Montoya J G, Remington J S
Department of Immunology and Infectious Diseases, Palo Alto Medical Foundation, California 94301, USA.
Clin Infect Dis. 1995 Apr;20(4):781-9. doi: 10.1093/clinids/20.4.781.
The purpose of this study was to determine the value of conventional and newer serological tests (toxoplasmic serological profile) in the diagnosis of toxoplasmic lymphadenitis (TL). We studied 40 consecutive patients with biopsy-proven TL. Cervical, axillary, or occipital adenopathy was present in 72.5%, 20%, and 7.5% of the patients, respectively. Low-grade fever, fatigue, general malaise, or sore throat were present in only 6 (15%) of the 40 patients. A positive result for all serological tests was time dependent from the clinical onset of lymphadenopathy. The initial serum samples were positive for antibody for each patient, as shown by a Sabin-Feldman dye test. Between 3 and 6 months after clinical onset of TL, all of the patients had antibody titers of > or = 1:1,024. The ELISA was positive for IgM antibodies in all of the patients in the first 3 months. Detection of IgA or IgE antibodies or an acute pattern in the differential agglutination test was helpful in diagnosing TL in those patients who had negative, low-positive, or equivocal titers of IgM antibodies (as measured by ELISA) after 3 months. A toxoplasmic serological profile on the first serum specimen drawn after clinical onset of TL had a sensitivity of 100%. It is advisable to obtain such a serological profile in cases of asymptomatic lymphadenopathy before biopsy is carried out, especially for those individuals who have negative or equivocal IgM antibody titers.

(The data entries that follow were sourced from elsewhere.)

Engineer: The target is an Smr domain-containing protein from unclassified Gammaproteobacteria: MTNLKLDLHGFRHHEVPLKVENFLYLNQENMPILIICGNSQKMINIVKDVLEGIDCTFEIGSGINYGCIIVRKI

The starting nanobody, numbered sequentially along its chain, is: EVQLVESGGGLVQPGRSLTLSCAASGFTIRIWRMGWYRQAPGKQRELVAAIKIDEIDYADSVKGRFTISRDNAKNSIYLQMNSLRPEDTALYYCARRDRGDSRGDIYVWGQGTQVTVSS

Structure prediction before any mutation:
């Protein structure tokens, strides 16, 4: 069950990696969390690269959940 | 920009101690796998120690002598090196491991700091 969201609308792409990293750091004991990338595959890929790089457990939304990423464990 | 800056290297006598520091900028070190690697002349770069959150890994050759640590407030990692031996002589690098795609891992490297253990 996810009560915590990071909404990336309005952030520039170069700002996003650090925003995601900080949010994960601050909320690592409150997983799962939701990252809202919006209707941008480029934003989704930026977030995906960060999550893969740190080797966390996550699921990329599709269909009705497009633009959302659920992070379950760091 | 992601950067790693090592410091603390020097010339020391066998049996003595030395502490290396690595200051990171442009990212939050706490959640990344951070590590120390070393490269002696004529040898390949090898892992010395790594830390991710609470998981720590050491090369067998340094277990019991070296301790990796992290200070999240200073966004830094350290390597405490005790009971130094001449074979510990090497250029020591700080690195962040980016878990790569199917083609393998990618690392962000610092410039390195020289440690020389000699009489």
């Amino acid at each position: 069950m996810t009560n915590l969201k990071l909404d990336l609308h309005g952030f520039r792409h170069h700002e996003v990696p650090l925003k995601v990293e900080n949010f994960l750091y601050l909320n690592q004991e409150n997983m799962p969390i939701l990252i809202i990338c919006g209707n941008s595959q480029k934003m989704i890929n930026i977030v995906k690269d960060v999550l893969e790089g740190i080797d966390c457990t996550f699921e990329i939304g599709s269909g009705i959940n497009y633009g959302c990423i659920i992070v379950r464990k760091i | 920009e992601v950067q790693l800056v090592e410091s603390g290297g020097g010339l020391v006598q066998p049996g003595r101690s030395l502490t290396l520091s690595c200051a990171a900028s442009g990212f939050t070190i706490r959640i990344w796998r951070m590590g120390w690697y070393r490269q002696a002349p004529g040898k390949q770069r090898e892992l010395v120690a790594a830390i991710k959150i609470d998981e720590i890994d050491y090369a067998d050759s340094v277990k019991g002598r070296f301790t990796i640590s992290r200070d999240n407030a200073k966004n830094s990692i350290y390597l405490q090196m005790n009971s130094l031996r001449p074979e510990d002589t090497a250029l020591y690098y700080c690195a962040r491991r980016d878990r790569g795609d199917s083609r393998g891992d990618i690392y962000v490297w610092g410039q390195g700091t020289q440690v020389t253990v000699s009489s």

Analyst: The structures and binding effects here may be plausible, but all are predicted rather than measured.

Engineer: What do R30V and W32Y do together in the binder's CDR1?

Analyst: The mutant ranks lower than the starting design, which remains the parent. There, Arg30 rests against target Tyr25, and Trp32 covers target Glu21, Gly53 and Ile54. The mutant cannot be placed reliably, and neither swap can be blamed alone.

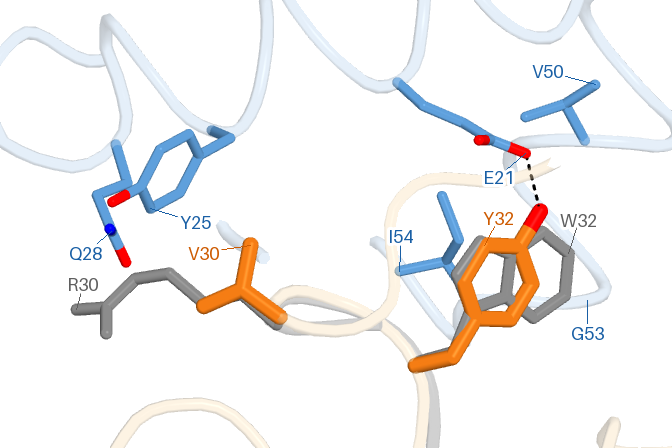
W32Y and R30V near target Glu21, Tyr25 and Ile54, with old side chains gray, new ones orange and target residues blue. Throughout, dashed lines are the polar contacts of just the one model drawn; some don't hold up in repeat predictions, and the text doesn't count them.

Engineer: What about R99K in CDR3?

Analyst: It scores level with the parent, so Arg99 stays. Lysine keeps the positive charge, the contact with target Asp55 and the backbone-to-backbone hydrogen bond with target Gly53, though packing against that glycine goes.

本研究的目的是确定传统和新型血清学检测(弓形虫血清学特征)在诊断弓形虫淋巴结炎(TL)中的价值。我们研究了40例经活检证实为TL的连续患者。颈部、腋窝或枕部淋巴结病分别出现在72.5%、20%和7.5%的患者中。40例患者中仅有6例(15%)出现低热、疲劳、全身不适或咽痛。所有血清学检测的阳性结果与淋巴结病临床发作的时间相关。如Sabin-Feldman染色试验所示,每位患者的初始血清样本抗体均为阳性。在TL临床发作后3至6个月,所有患者的抗体滴度均≥1:1024。在前3个月,所有患者的ELISA检测IgM抗体均为阳性。对于3个月后IgM抗体滴度(通过ELISA测量)为阴性、低阳性或不确定的患者,检测IgA或IgE抗体或鉴别凝集试验中的急性模式有助于诊断TL。TL临床发作后采集的第一份血清标本的弓形虫血清学特征敏感性为100%。对于无症状淋巴结病患者,尤其是那些IgM抗体滴度为阴性或不确定的个体,在进行活检之前,建议获取这样的血清学特征。